** Input material follows **

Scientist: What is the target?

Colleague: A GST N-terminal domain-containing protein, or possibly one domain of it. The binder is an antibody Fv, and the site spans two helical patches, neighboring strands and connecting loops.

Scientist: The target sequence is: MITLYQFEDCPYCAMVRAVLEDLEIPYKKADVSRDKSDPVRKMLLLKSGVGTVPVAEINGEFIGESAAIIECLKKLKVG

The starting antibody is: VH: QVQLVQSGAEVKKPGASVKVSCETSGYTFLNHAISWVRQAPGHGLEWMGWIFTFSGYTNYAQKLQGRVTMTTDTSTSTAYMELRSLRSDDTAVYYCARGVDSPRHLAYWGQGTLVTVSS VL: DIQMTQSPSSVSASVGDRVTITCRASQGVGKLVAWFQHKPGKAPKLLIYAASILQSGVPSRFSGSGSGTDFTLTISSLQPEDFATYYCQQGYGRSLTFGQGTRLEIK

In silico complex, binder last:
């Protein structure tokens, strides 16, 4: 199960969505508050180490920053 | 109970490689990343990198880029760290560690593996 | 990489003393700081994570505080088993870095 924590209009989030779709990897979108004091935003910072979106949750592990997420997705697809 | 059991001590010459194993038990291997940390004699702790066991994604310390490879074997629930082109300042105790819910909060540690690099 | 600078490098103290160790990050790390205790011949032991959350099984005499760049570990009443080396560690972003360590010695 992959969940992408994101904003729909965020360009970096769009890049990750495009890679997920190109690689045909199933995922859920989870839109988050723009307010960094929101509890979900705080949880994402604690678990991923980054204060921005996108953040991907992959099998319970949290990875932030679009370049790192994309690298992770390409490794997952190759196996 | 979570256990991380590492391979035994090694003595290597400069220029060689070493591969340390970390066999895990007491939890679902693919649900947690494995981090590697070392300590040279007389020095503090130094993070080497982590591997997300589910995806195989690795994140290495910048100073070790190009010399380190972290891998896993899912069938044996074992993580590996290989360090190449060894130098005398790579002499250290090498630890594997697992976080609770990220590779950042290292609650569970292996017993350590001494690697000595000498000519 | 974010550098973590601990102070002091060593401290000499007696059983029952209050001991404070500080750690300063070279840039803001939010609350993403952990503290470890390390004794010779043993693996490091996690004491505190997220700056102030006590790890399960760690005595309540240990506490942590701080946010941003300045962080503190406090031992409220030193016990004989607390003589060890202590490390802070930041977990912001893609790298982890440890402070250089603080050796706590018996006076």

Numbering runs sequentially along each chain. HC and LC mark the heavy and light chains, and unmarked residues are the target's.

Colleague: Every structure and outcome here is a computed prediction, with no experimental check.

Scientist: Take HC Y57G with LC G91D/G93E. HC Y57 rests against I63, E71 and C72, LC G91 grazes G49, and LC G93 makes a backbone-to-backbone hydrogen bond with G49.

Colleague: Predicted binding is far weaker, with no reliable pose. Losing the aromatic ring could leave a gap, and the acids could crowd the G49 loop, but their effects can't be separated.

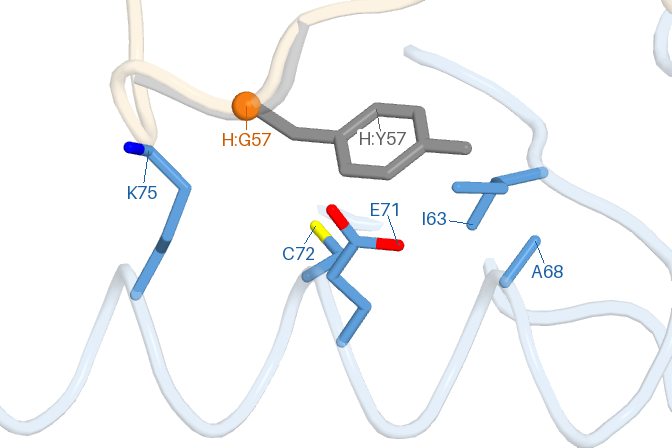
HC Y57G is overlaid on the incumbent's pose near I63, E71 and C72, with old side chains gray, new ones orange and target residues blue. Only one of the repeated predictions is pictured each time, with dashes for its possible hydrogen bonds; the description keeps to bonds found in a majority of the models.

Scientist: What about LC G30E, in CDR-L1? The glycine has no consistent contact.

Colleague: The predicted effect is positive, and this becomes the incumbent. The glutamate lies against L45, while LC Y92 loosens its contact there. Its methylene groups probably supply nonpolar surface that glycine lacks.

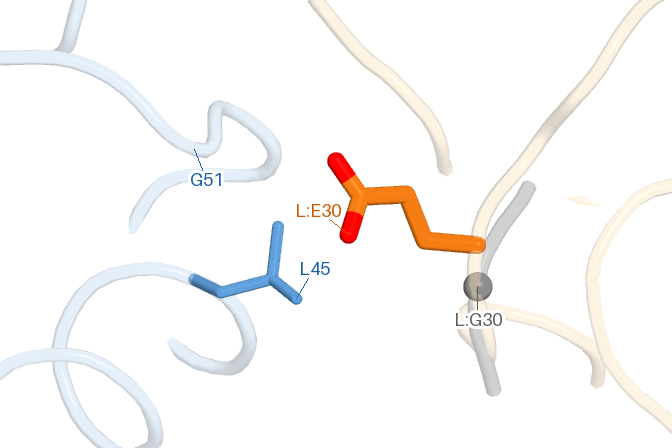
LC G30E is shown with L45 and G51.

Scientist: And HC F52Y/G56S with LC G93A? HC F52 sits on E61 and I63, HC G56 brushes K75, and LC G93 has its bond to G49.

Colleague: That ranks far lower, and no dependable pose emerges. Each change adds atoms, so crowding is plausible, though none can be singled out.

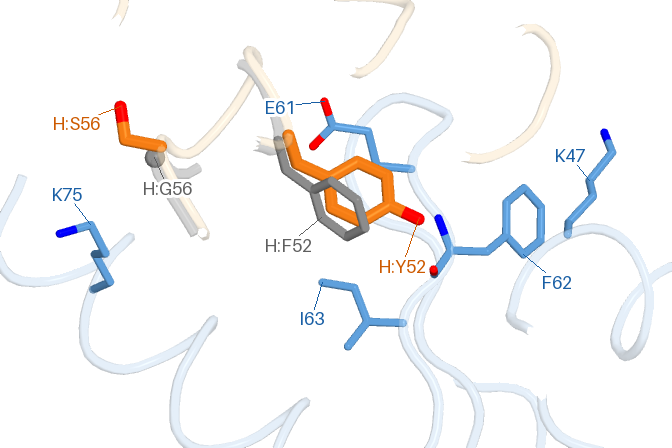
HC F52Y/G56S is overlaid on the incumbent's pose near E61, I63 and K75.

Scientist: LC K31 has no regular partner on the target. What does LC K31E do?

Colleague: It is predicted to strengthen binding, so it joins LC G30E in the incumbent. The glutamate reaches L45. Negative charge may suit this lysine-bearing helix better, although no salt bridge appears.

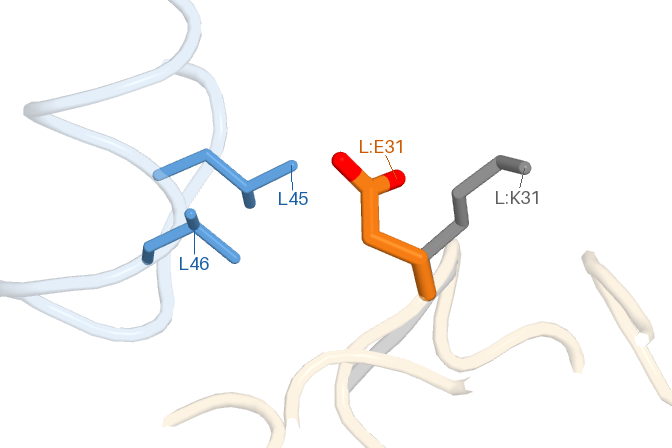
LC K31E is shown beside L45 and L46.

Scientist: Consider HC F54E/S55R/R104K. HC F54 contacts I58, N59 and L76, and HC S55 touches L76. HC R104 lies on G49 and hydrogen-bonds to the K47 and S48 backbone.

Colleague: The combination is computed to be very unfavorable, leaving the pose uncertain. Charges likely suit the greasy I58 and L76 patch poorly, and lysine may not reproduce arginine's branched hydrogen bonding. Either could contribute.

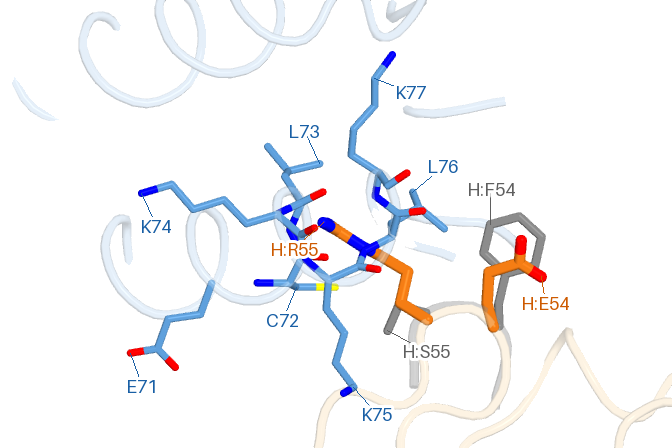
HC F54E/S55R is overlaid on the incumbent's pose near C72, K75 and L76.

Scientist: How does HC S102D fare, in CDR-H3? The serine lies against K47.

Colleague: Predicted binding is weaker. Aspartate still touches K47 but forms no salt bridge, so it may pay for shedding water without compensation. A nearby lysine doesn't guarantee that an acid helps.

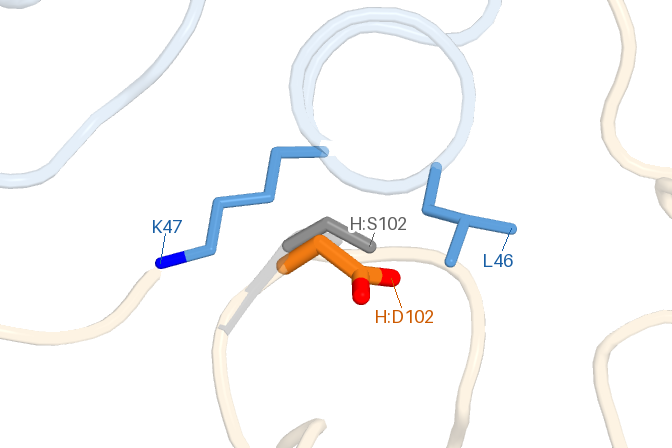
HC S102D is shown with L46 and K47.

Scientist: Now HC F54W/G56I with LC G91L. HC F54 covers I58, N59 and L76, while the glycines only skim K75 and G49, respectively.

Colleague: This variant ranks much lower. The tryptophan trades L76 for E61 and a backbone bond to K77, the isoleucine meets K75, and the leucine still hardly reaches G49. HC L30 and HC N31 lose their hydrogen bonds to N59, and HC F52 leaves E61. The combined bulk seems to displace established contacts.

** End of Input material **

Action item:
From the start of the data to the line that holds "Scientist: The target", retype each line exactly, with both ends included.

The completed task:
Scientist: What is the target?

Colleague: A GST N-terminal domain-containing protein, or possibly one domain of it. The binder is an antibody Fv, and the site spans two helical patches, neighboring strands and connecting loops.

Scientist: The target sequence is: MITLYQFEDCPYCAMVRAVLEDLEIPYKKADVSRDKSDPVRKMLLLKSGVGTVPVAEINGEFIGESAAIIECLKKLKVG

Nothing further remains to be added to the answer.